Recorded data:
★ ★ ★ ★ ★ ★ ★

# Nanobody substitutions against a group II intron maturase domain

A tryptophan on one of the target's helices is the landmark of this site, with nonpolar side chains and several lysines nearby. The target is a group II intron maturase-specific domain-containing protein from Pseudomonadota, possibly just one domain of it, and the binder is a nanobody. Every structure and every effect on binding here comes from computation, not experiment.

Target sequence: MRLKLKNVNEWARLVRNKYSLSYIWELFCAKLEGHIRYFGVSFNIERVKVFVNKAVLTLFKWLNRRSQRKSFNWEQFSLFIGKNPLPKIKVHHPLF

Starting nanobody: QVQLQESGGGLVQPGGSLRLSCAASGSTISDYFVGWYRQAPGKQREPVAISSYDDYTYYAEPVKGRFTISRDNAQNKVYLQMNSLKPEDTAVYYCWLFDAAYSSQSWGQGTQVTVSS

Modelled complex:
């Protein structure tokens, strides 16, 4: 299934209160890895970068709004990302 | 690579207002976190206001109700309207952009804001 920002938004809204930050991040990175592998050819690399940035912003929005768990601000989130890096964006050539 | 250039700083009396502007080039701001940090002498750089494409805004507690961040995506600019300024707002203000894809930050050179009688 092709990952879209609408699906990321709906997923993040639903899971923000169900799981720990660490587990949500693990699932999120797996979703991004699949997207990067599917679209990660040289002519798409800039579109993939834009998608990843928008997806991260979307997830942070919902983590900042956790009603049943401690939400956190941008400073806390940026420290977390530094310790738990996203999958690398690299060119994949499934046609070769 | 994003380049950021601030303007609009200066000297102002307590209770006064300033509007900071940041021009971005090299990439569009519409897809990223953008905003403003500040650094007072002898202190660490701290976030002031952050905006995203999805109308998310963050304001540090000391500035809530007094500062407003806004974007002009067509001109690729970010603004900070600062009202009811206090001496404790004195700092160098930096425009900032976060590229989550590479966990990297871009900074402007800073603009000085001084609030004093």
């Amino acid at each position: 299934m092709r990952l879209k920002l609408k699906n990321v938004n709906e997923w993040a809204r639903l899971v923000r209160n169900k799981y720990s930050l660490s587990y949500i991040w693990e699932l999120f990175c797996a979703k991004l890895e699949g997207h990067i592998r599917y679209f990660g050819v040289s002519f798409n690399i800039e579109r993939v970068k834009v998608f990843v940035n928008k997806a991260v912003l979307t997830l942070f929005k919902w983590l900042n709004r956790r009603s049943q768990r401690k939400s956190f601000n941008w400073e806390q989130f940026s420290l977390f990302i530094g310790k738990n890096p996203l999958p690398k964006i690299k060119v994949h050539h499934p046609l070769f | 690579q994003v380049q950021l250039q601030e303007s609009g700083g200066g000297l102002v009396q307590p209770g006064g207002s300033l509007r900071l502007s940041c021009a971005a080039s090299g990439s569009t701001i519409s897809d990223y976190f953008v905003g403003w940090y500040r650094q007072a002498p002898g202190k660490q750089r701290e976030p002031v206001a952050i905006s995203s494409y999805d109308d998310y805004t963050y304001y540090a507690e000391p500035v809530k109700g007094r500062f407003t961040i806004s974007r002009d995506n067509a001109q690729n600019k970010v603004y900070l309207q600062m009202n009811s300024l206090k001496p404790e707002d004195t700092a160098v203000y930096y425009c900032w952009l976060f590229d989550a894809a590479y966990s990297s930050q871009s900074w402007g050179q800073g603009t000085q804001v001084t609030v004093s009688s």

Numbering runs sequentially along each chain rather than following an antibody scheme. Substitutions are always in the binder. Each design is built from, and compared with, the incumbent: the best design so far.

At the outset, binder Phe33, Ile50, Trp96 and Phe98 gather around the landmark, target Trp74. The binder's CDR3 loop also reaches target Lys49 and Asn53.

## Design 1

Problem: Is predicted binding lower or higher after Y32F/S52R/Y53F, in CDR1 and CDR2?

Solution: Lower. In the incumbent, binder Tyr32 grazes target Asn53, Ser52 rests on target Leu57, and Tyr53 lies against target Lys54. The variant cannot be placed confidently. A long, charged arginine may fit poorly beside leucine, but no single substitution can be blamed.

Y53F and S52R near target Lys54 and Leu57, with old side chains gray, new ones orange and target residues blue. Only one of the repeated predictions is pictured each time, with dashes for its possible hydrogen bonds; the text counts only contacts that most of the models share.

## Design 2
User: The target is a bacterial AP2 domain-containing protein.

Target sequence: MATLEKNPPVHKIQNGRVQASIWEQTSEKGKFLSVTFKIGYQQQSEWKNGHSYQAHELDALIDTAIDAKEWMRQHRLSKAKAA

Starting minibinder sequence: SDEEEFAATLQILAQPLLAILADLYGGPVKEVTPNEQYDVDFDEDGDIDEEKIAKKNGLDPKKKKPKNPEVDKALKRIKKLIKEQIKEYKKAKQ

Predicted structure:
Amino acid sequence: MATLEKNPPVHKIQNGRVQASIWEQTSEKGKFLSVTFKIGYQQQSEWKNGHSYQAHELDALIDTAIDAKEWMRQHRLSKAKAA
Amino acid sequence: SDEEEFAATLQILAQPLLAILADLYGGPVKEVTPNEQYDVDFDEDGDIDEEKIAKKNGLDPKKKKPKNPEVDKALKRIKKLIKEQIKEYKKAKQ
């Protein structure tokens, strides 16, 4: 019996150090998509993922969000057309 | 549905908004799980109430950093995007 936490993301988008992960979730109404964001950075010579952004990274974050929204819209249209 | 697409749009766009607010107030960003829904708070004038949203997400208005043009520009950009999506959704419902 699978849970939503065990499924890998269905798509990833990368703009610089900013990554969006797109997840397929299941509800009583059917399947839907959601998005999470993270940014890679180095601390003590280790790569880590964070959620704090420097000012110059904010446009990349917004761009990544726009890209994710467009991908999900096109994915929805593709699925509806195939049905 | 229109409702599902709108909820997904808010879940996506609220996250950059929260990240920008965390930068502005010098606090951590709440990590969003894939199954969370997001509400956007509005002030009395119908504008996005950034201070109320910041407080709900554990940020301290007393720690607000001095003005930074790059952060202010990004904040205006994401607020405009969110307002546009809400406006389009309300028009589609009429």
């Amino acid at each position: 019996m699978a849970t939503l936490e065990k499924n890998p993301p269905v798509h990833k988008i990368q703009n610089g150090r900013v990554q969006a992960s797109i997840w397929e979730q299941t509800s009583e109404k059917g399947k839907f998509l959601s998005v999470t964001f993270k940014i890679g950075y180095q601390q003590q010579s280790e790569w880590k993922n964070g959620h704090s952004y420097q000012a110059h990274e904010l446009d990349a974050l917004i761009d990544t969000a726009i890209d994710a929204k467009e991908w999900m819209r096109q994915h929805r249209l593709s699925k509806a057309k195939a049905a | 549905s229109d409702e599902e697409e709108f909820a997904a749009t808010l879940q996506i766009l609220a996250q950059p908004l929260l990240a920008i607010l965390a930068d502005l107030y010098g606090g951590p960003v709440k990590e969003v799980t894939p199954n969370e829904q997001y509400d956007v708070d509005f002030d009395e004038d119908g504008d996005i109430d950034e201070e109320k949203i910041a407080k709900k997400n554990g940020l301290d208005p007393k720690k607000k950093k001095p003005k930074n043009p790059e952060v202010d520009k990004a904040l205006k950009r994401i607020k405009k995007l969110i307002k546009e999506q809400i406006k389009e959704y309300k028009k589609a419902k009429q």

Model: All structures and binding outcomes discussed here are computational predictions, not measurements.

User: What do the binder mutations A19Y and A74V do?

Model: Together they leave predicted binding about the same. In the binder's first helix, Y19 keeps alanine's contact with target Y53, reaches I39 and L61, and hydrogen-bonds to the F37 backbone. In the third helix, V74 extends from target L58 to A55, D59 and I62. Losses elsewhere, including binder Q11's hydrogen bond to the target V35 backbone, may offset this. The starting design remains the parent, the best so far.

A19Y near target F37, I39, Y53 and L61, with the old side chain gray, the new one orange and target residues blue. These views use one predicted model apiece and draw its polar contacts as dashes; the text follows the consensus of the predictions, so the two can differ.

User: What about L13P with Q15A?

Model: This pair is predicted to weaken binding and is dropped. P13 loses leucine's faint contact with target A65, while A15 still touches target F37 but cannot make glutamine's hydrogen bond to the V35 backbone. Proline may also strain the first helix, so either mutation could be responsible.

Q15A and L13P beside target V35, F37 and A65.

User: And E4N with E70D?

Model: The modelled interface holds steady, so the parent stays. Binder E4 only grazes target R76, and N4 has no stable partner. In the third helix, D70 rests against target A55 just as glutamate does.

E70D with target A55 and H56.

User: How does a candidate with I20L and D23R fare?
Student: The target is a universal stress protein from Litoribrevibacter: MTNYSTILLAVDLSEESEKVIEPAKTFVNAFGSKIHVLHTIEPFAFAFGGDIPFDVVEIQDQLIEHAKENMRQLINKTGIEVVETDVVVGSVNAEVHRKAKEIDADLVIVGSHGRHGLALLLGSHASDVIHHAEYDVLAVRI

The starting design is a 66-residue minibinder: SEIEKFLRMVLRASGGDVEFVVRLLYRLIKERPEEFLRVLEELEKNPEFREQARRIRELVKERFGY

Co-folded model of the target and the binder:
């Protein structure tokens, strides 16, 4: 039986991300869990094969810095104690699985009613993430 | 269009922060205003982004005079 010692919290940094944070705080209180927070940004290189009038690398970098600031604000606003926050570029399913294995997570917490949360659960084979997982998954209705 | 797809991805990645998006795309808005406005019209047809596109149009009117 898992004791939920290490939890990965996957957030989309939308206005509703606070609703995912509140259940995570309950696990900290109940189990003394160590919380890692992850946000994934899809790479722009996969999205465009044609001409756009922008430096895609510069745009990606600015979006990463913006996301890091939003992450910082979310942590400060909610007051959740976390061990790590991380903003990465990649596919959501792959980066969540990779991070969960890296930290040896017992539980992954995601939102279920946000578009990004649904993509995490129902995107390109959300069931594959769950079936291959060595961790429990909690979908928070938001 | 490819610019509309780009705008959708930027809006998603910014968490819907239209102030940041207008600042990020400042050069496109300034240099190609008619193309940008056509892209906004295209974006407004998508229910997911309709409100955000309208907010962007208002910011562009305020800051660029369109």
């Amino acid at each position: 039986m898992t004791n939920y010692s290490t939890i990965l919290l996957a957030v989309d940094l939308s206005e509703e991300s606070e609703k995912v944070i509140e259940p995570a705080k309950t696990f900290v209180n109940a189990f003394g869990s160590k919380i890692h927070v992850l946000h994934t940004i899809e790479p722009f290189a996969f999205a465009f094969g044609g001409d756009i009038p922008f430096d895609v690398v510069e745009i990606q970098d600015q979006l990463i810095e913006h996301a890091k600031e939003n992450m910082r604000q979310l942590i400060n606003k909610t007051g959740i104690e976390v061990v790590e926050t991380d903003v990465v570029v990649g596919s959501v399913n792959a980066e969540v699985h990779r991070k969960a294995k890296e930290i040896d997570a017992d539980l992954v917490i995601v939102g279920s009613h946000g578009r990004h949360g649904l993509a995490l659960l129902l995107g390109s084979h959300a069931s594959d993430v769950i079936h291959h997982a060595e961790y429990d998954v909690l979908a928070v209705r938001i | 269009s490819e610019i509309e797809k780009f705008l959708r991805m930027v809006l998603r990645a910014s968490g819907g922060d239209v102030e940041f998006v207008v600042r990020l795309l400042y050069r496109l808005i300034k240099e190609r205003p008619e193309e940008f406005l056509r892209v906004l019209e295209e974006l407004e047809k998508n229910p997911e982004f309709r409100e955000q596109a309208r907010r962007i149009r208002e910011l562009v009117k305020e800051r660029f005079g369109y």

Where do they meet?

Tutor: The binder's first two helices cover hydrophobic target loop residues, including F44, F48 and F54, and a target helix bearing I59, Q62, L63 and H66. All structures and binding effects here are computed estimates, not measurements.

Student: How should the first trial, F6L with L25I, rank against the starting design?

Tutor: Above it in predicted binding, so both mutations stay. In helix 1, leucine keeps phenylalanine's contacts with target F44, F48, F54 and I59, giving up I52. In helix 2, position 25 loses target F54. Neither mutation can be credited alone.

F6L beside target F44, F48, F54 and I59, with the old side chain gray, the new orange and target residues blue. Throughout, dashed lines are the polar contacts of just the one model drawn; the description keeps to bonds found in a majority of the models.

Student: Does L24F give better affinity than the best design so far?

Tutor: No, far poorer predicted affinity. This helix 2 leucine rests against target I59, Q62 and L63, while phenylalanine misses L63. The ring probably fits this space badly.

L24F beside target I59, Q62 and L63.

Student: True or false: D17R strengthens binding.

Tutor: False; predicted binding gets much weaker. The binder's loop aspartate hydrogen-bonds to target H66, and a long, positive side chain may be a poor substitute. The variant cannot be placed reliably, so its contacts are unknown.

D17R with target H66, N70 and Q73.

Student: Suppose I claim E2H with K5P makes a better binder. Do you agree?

★ ★ ★ ★ ★ ★ ★

AIM OF THE TASK:
An exact copy of the lines above between the line holding "The starting design is" and the line holding "Co-folded model of", inclusive, is the whole answer.

WRITTEN RESPONSE:
The starting design is a 66-residue minibinder: SEIEKFLRMVLRASGGDVEFVVRLLYRLIKERPEEFLRVLEELEKNPEFREQARRIRELVKERFGY

Co-folded model of the target and the binder:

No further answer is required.